Mouse inactive Rhomboid protease (green) localizes to the endoplasmic reticulum (red); DNA is shown in blue. Image courtesy of K. Strisovsky and M. Zettl, Medical Research Council Laboratory of Molecular Biology, Cambridge, UK.

Intramembrane proteases catalyse irreversible cleavage of proteins, so it is crucial to limit their action. It is unclear how this is achieved, but there is some evidence that physically separating the substrates from these proteases is important. Zettl et al. have found that, in the case of Rhomboid proteases, they may be kept in check by closely related but enzymatically inactive Rhomboids (iRhoms), which can divert substrates into the endoplasmic reticulum-associated degradation (ERAD) pathway.
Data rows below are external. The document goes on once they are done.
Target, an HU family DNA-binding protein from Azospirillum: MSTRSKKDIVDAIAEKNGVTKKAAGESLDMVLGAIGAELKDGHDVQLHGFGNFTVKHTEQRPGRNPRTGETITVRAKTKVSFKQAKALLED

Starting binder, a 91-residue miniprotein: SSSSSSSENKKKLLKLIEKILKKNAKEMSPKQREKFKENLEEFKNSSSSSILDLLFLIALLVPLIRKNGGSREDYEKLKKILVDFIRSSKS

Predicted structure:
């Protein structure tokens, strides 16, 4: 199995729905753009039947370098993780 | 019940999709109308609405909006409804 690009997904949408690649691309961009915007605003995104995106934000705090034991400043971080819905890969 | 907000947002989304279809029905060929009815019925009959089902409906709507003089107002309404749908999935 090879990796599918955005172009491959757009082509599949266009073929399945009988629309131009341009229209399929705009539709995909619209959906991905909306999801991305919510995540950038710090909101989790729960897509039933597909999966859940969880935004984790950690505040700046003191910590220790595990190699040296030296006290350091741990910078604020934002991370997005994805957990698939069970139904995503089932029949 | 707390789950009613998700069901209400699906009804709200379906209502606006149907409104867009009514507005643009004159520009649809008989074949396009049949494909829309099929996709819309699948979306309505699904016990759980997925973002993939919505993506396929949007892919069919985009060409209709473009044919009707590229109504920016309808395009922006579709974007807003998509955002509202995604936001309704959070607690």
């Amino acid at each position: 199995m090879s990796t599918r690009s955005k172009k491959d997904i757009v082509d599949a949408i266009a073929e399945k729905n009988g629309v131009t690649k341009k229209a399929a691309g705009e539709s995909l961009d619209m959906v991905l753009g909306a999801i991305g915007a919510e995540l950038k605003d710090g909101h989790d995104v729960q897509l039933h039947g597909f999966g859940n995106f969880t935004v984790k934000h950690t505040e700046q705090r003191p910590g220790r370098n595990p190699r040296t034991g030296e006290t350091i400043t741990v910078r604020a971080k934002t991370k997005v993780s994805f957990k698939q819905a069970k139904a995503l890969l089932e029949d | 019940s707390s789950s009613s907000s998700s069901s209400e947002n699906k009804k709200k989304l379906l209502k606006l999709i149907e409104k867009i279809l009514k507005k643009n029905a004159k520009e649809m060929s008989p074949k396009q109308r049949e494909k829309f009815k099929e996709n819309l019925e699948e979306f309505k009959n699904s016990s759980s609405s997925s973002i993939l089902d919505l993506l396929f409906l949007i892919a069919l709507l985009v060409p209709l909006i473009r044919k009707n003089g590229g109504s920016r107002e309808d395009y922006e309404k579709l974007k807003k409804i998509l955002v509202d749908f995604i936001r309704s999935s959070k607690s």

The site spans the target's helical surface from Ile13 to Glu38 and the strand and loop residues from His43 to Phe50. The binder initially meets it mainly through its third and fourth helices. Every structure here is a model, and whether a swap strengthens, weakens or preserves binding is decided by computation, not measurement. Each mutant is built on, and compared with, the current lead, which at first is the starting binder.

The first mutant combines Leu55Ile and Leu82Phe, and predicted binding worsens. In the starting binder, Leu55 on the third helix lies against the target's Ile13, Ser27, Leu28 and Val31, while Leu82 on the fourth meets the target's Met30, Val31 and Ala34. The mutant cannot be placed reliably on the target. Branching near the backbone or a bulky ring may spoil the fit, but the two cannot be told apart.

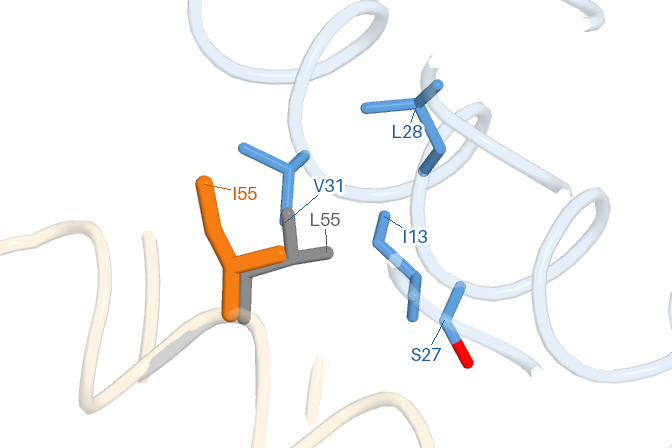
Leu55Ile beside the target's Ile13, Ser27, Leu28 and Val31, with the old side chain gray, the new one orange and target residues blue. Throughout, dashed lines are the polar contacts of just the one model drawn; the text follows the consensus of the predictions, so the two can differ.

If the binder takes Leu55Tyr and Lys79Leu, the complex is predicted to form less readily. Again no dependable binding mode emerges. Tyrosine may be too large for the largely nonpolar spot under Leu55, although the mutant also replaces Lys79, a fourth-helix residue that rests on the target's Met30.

The iRhoms have previously been characterized by phylogenetic analysis as a subfamily of Rhomboid-like proteins that are conserved across metazoans. They lack two key catalytic residues but instead have an invariant Pro residue nearby. Consistent with this, Zettl et al. showed that iRhoms from Drosophila melanogaster, mice and humans do not have proteolytic activity in vitro and that introducing the iRhom-specific Pro into active Rhomboids was sufficient to abolish proteolysis.

iRhoms can effectively sequester a substrate away from its intramembrane protease.

To elucidate the biological role of iRhoms, the authors focused on the D. melanogaster iRhom, which is expressed in the central nervous system during embryogenesis and in adults. Flies that lack iRhom develop normally overall but show unusual patterns of sleep — a phenotype previously observed when the epidermal growth factor receptor (EGFR) pathway is overactive. Given that Rhomboids are known to target EGFR ligands in D. melanogaster, the authors speculated that iRhom may also affect this process. Indeed, they showed that in the developing wing and eye, iRhom shows synergistic genetic interactions that indicate that iRhom inhibits EGFR signalling.

So how does iRhom act at the cellular level? In COS7 cells, tagged D. melanogaster and mammalian iRhoms localized to the ER and could prevent the cleavage of EGFR ligands by Rhomboid proteases. Importantly, the presence of iRhoms correlated with reduced levels of D. melanogaster or mammalian ligands, which was proteasome dependent. Proteins in the ER can be targeted for proteasomal degradation by ERAD. The authors saw that tagged EGF and iRhom proteins co-immunoprecipitate, indicating that iRhom might target EGF towards the ERAD pathway. Analysis of EGF turnover in a pulse–chase experiment also supported this idea and, in vivo, components of the ERAD pathway showed genetic interactions with EGFR signalling in the developing eye. In cell lines lacking endogenous Rhomboid activity, the expression of an iRhom still downregulated EGFR ligands, again suggesting that iRhoms act directly on these substrates rather than indirectly through a Rhomboid protease.

Thus, iRhoms provide a unique means of regulating the very proteins that they evolved from, the active Rhomboid proteases: by binding to Rhomboid substrates at the ER and targeting them for degradation, iRhoms can effectively sequester a substrate away from its intramembrane protease. This also illuminates a new way to limit EGFR signalling in D. melanogaster, by crosstalk with ER quality control. It will be exciting to see how broad the repertoire of iRhoms is and how their target specificity is determined. Such pseudoenzymes are prevalent, and this may be a first glimpse of the many physiological roles that they have.